— TASK INSTRUCTIONS —
Report back every line from the entries below in which the word "paired" occurs.

— DATASET CONTENT —

====

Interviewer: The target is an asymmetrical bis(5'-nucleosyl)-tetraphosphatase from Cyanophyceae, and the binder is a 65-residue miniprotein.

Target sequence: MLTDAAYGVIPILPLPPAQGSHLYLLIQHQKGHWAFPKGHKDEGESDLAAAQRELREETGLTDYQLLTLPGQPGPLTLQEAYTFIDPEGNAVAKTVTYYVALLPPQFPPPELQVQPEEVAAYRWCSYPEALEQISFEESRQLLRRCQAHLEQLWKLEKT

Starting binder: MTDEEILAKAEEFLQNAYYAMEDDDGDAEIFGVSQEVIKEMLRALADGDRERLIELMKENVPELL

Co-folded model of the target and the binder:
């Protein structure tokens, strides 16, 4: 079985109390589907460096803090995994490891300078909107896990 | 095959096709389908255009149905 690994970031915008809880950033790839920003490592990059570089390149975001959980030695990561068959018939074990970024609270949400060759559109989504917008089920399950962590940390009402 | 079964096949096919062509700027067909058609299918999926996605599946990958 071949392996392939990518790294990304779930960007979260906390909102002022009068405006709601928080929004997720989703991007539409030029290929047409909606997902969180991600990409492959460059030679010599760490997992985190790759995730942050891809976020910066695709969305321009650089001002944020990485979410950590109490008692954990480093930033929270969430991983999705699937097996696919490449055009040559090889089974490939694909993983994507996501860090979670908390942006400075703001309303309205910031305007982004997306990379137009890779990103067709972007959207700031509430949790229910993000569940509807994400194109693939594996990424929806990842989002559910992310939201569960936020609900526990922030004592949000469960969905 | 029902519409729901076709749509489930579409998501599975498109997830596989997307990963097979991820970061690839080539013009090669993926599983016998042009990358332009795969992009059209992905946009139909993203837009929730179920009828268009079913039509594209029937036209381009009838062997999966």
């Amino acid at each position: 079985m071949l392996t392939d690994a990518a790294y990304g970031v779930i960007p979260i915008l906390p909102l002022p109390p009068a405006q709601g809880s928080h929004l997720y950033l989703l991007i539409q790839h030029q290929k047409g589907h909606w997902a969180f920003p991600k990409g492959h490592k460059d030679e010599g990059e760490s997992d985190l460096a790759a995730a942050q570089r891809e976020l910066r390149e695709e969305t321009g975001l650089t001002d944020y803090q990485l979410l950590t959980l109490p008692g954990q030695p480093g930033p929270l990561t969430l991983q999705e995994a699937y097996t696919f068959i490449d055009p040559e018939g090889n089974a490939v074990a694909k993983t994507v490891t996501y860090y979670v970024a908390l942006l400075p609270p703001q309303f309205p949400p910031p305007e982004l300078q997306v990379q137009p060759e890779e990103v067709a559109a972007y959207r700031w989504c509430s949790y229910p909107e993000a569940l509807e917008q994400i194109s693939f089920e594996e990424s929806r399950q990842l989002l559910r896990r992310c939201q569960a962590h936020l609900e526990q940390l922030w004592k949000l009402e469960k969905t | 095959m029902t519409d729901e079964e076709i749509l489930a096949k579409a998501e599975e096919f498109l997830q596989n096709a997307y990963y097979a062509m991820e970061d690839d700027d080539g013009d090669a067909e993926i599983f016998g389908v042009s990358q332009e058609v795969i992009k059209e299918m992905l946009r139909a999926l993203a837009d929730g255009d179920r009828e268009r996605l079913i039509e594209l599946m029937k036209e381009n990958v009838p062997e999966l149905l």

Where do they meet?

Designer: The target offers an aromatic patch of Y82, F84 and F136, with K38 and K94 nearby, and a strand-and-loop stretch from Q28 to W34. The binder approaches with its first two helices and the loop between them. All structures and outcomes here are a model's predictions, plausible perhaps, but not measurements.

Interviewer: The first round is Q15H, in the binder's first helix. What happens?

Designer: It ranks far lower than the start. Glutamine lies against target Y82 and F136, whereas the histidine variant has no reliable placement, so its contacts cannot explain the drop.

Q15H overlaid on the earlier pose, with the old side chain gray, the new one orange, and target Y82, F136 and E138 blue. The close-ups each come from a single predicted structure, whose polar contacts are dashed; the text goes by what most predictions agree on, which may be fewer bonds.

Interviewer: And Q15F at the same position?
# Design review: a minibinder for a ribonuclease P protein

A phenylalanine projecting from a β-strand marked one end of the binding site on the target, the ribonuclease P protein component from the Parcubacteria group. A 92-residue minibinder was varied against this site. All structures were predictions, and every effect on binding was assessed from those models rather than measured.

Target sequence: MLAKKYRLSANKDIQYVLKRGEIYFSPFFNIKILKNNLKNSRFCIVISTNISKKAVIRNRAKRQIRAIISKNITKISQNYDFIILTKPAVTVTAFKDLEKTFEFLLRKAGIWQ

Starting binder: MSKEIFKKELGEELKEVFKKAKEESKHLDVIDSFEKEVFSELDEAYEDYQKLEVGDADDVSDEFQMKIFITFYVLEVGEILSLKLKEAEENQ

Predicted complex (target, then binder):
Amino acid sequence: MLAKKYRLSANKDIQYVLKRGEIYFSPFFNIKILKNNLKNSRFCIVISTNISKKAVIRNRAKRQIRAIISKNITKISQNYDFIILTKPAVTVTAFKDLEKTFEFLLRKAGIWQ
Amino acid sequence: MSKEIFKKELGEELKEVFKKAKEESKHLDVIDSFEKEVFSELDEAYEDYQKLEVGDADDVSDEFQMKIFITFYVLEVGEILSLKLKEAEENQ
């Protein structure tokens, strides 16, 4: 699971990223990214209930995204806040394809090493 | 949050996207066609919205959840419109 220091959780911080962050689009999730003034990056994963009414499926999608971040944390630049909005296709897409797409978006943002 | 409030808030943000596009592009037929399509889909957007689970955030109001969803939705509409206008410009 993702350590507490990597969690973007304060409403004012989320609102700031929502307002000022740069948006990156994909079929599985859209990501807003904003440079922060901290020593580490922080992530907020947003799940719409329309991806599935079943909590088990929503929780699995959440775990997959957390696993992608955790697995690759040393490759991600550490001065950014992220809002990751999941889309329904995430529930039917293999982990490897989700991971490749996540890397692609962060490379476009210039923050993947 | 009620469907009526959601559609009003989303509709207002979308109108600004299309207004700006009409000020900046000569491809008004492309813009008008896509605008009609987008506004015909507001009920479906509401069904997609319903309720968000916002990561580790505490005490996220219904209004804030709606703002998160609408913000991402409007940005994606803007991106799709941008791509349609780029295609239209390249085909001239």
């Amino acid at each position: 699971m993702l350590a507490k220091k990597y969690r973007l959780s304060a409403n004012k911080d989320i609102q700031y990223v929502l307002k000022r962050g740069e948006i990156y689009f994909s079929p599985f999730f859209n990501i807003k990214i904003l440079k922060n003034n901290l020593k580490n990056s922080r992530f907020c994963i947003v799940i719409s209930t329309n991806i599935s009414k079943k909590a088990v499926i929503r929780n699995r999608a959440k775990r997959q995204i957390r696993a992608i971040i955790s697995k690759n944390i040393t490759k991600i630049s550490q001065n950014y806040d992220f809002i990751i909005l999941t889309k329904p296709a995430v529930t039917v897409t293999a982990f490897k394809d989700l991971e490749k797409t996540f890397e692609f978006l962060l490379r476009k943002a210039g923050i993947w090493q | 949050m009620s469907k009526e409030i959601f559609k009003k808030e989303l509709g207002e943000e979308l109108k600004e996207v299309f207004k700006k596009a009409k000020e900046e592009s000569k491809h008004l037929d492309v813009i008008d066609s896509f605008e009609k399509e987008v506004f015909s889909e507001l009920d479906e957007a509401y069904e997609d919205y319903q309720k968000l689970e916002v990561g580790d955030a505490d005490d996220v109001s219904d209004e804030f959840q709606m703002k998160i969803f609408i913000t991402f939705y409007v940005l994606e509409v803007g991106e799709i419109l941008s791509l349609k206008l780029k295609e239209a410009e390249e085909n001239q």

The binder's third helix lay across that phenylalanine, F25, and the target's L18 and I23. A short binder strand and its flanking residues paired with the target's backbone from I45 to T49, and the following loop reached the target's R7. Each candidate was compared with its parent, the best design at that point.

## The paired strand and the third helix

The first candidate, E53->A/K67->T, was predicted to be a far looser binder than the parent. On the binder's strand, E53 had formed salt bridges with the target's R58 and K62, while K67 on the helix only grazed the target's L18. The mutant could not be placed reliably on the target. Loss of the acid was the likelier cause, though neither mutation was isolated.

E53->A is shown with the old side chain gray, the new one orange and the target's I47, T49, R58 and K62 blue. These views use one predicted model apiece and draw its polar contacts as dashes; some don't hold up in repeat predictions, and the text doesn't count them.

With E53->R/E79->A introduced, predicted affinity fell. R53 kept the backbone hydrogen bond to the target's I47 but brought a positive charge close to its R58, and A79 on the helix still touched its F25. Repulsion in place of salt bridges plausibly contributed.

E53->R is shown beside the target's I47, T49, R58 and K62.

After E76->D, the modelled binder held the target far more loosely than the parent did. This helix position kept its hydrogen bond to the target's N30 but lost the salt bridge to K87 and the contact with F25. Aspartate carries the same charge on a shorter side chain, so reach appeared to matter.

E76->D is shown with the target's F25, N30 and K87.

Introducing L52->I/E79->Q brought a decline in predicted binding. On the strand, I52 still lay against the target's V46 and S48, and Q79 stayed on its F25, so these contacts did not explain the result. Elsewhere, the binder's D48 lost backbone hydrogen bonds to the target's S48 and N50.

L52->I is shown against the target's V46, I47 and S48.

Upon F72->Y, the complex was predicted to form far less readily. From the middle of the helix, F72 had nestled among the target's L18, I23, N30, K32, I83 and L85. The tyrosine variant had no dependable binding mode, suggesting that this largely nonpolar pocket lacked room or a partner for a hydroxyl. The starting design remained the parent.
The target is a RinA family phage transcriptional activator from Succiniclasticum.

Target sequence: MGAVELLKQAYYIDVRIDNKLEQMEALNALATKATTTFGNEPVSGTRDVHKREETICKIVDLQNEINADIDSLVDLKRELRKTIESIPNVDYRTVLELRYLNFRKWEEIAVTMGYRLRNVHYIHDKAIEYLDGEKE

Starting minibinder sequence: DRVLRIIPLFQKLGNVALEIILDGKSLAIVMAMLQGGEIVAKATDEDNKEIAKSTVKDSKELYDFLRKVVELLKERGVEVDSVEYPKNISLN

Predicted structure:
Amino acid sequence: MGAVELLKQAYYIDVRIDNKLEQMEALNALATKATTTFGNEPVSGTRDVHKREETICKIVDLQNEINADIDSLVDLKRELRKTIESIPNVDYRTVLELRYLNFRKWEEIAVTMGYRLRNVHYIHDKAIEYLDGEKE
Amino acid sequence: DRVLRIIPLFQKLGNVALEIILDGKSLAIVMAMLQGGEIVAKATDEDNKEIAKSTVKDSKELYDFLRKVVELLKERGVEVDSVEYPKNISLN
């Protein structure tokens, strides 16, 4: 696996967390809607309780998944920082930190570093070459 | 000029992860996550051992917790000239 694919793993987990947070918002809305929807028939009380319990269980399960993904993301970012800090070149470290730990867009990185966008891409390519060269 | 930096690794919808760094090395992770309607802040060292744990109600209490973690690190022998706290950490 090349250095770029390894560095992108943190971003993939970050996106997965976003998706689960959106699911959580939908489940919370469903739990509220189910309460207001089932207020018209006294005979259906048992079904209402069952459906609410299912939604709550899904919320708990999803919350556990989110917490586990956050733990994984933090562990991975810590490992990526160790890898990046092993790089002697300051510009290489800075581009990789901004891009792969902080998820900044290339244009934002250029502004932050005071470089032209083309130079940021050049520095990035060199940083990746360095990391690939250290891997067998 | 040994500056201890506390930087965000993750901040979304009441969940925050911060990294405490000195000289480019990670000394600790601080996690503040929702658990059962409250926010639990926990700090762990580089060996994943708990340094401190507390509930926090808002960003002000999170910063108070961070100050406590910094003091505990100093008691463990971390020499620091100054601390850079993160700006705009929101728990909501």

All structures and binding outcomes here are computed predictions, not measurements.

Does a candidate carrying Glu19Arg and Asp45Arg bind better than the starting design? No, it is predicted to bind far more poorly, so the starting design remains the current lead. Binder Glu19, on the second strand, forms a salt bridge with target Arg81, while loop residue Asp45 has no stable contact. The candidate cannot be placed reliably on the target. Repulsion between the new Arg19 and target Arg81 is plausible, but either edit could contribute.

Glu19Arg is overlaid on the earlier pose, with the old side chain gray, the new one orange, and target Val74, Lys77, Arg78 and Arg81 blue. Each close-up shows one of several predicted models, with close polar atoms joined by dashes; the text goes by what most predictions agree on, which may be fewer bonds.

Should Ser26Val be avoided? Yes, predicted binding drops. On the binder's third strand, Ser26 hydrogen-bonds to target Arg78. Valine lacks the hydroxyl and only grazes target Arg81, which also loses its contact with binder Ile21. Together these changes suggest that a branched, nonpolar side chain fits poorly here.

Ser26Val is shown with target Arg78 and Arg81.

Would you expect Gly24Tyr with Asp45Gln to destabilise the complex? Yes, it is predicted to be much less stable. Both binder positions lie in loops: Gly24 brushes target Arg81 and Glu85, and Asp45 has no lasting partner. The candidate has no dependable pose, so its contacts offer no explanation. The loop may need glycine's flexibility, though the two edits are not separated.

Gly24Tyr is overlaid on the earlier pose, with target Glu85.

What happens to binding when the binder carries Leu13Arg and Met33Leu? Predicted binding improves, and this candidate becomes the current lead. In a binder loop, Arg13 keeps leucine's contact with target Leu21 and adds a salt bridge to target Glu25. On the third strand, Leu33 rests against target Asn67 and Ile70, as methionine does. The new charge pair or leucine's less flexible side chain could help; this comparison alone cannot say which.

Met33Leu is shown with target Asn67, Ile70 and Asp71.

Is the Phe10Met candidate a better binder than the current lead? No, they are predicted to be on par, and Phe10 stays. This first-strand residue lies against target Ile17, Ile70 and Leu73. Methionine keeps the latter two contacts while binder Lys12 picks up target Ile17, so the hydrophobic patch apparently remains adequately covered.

====

— EXERCISE OUTPUT —
The binder's third helix lay across that phenylalanine, F25, and the target's L18 and I23. A short binder strand and its flanking residues paired with the target's backbone from I45 to T49, and the following loop reached the target's R7. Each candidate was compared with its parent, the best design at that point.
## The paired strand and the third helix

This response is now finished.